■ **WHAT IS EXPECTED**
Print word for word the first line of the records below and every following line through the one containing "This is the"; print nothing else.

┄┄┄┄┄┄┄┄┄┄

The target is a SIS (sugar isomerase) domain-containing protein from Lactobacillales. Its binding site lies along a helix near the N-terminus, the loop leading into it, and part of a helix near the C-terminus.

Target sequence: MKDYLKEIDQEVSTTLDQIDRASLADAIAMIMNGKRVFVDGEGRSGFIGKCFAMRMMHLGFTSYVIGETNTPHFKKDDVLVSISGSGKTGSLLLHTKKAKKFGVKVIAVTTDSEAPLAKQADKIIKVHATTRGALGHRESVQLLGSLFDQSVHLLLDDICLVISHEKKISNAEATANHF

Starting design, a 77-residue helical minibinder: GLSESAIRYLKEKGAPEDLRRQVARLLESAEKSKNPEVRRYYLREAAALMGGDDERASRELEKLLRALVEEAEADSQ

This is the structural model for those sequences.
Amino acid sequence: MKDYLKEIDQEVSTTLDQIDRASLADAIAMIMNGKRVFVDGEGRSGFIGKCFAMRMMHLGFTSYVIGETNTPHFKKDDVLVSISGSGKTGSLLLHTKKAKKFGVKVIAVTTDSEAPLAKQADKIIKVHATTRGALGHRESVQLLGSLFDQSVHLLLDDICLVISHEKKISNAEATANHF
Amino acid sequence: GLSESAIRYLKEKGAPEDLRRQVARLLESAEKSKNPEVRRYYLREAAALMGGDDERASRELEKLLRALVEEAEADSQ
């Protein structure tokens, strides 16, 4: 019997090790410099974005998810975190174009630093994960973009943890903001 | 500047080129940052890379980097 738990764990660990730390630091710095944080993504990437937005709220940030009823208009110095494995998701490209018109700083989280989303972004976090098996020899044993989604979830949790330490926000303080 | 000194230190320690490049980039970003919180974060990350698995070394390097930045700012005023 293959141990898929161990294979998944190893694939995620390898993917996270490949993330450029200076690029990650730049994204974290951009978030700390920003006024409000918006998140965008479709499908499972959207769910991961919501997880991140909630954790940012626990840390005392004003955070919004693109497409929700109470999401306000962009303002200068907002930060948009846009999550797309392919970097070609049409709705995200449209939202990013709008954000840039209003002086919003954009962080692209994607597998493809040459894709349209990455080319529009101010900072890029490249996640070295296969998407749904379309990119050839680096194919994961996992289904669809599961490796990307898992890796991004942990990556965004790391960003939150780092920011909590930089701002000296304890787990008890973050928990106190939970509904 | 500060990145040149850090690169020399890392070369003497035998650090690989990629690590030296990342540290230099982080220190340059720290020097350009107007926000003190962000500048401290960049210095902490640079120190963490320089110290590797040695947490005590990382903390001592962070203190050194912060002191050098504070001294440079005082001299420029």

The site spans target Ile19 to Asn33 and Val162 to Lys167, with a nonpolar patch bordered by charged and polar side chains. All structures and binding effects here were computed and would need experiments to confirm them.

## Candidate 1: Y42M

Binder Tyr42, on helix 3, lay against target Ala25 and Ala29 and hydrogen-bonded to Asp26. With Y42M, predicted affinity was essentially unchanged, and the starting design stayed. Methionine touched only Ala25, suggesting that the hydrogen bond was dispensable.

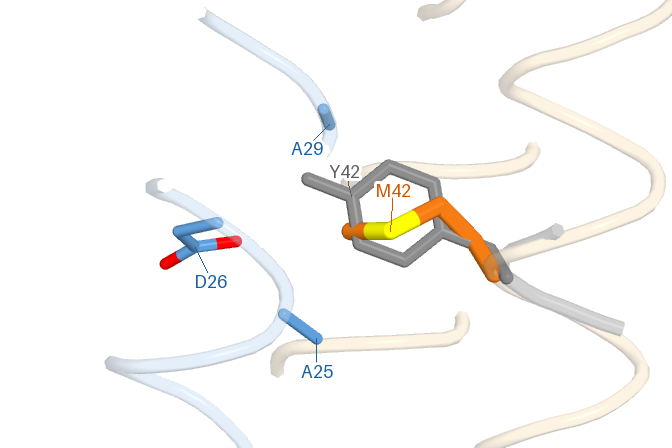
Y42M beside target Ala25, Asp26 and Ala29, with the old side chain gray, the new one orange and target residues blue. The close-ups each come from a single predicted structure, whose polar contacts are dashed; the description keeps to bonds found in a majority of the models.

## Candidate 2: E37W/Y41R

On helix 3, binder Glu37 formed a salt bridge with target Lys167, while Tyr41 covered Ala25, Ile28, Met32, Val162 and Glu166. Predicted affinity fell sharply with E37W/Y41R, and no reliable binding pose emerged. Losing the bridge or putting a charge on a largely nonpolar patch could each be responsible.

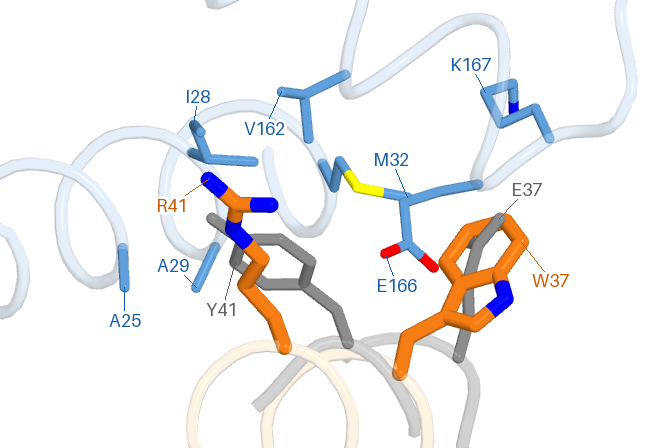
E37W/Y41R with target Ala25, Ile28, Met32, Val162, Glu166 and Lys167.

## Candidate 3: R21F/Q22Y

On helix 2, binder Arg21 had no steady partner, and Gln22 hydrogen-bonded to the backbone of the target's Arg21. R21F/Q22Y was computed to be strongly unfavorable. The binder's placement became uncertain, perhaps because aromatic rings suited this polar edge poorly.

┄┄┄┄┄┄┄┄┄┄

■ **PROBLEM SOLUTION**
The target is a SIS (sugar isomerase) domain-containing protein from Lactobacillales. Its binding site lies along a helix near the N-terminus, the loop leading into it, and part of a helix near the C-terminus.

Target sequence: MKDYLKEIDQEVSTTLDQIDRASLADAIAMIMNGKRVFVDGEGRSGFIGKCFAMRMMHLGFTSYVIGETNTPHFKKDDVLVSISGSGKTGSLLLHTKKAKKFGVKVIAVTTDSEAPLAKQADKIIKVHATTRGALGHRESVQLLGSLFDQSVHLLLDDICLVISHEKKISNAEATANHF

Starting design, a 77-residue helical minibinder: GLSESAIRYLKEKGAPEDLRRQVARLLESAEKSKNPEVRRYYLREAAALMGGDDERASRELEKLLRALVEEAEADSQ

This is the structural model for those sequences.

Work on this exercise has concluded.